The United States cannot have “a seamless DTV transition,” but the FCC will do whatever it can leading up to Feb. 17 to minimize the disruption and clean up the aftermath, the acting chairman of the FCC told a commission advisory group.

Speaking Jan. 30 to the FCC Consumer Advisory Committee, acting Chairman Michael Copps said that since taking on the interim position, he’s looked under the hood of the DTV transition, and things look even worse from his new vantage point.

“There is no way to do in the 26 days new leadership has had here what we should have been laser-focused on for 26 months,” he said. “That time is lost — and it’s lost at a cost.”

Predicting that going forward with the DTV transition Feb. 17 will cause consumer disruption, Copps said the commission must realize it, plan for it, do whatever is possible to minimize it and repair it when it occurs. “This has been the focus of my one week and one day running this place,” he said.

Two weeks ago, the Senate unanimously passed a bipartisan bill to delay the transition until June 12. Last week, the House failed to pass a similar measure by a two-thirds majority, in effect leaving the Feb. 17 transition intact. The measure was taken directly to the floor, requiring the two-thirds majority vote for passage under House rules. The House once again is expected to take up the delay again tomorrow, but this time under rules requiring a simple majority vote.

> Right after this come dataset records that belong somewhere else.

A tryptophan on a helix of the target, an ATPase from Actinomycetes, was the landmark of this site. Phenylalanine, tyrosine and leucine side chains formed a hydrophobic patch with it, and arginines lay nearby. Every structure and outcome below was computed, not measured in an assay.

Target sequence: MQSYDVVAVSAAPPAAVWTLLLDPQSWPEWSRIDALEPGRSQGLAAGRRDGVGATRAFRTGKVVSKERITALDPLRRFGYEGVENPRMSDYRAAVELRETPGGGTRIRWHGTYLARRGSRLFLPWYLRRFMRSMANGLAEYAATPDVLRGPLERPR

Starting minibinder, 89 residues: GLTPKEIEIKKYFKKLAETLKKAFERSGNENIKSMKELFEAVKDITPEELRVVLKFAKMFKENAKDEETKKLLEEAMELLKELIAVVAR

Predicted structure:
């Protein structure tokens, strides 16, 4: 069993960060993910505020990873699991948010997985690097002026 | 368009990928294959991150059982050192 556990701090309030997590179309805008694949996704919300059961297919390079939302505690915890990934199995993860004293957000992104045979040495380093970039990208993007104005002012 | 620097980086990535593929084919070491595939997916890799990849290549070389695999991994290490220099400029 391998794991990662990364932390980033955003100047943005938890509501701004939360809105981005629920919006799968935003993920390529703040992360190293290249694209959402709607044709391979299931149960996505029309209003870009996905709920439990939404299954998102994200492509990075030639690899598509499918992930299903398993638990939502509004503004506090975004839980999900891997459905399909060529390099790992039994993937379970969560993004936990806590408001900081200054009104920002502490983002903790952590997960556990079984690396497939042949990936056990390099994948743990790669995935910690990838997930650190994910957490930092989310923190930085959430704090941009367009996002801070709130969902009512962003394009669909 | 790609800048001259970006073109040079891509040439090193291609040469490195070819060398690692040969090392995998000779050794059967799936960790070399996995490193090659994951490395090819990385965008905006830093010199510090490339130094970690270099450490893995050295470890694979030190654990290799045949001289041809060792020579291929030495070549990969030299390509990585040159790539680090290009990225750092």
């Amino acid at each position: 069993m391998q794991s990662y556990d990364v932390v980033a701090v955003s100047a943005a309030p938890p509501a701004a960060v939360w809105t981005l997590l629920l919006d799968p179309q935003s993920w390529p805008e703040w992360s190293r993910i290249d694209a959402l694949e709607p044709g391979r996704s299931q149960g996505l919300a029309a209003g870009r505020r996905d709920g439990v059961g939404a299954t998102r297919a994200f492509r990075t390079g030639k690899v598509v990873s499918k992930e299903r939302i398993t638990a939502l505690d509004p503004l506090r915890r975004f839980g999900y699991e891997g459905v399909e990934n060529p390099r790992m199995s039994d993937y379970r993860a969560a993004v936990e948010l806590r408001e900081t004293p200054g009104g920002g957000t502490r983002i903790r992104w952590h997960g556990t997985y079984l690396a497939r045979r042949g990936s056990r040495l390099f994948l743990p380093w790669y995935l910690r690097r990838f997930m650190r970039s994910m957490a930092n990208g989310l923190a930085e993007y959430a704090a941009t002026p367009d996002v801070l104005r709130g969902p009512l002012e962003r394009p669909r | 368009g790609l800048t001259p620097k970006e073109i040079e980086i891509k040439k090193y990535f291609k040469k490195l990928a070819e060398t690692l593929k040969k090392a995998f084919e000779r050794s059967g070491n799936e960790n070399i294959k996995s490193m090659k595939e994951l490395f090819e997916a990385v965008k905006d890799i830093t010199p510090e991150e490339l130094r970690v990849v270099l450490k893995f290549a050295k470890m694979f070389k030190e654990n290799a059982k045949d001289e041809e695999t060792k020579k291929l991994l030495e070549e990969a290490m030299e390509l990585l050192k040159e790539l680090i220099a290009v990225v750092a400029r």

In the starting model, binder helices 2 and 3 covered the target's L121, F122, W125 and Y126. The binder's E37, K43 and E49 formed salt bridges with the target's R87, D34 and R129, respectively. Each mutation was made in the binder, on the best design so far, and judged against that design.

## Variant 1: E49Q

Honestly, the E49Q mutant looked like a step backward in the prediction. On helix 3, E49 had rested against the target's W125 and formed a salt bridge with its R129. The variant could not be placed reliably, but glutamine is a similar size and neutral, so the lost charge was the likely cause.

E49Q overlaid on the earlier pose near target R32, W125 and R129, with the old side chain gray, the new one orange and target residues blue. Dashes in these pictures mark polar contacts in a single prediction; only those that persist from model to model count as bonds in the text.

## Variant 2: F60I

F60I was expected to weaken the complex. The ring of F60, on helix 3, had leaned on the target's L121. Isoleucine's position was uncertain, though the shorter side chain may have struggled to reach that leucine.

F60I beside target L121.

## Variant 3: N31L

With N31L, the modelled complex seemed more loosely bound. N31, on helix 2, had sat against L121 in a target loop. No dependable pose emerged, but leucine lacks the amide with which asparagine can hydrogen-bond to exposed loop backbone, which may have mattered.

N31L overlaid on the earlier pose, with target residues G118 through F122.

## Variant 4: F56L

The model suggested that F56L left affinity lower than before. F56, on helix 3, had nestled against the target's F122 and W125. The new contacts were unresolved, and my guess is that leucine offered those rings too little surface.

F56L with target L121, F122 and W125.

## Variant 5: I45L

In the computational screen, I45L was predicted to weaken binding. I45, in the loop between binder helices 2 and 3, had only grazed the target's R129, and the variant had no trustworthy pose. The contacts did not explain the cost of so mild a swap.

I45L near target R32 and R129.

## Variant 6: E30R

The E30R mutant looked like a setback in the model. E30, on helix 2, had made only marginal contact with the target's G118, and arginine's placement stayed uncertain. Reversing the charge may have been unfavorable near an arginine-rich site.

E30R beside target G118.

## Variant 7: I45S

Copps outlined a series of steps the commission will take between now and Feb. 17 to prepare, including:

  • Closer coordination within the commission, with the National Telecommunications and Information Administration and the private sector;
  • Increasing efforts to maximize the number of viewers nationwide who have access to “analog night-light” stations;
  • Improving consumer outreach, in particular focusing field operations, Web site and outreach grants on “how to” information;
  • Expanding capacity to handle consumer questions and identifying possible sources of in-home assistance;
  • Coordinating efforts with private and public call centers being developed to create a more unified system;
  • Examining broadcast coverage issues to find where viewers are at the greatest risk of losing reception because some viewers, through no fault of their own, “are going to lose one or more channels as a result of the transition,’” Copps said.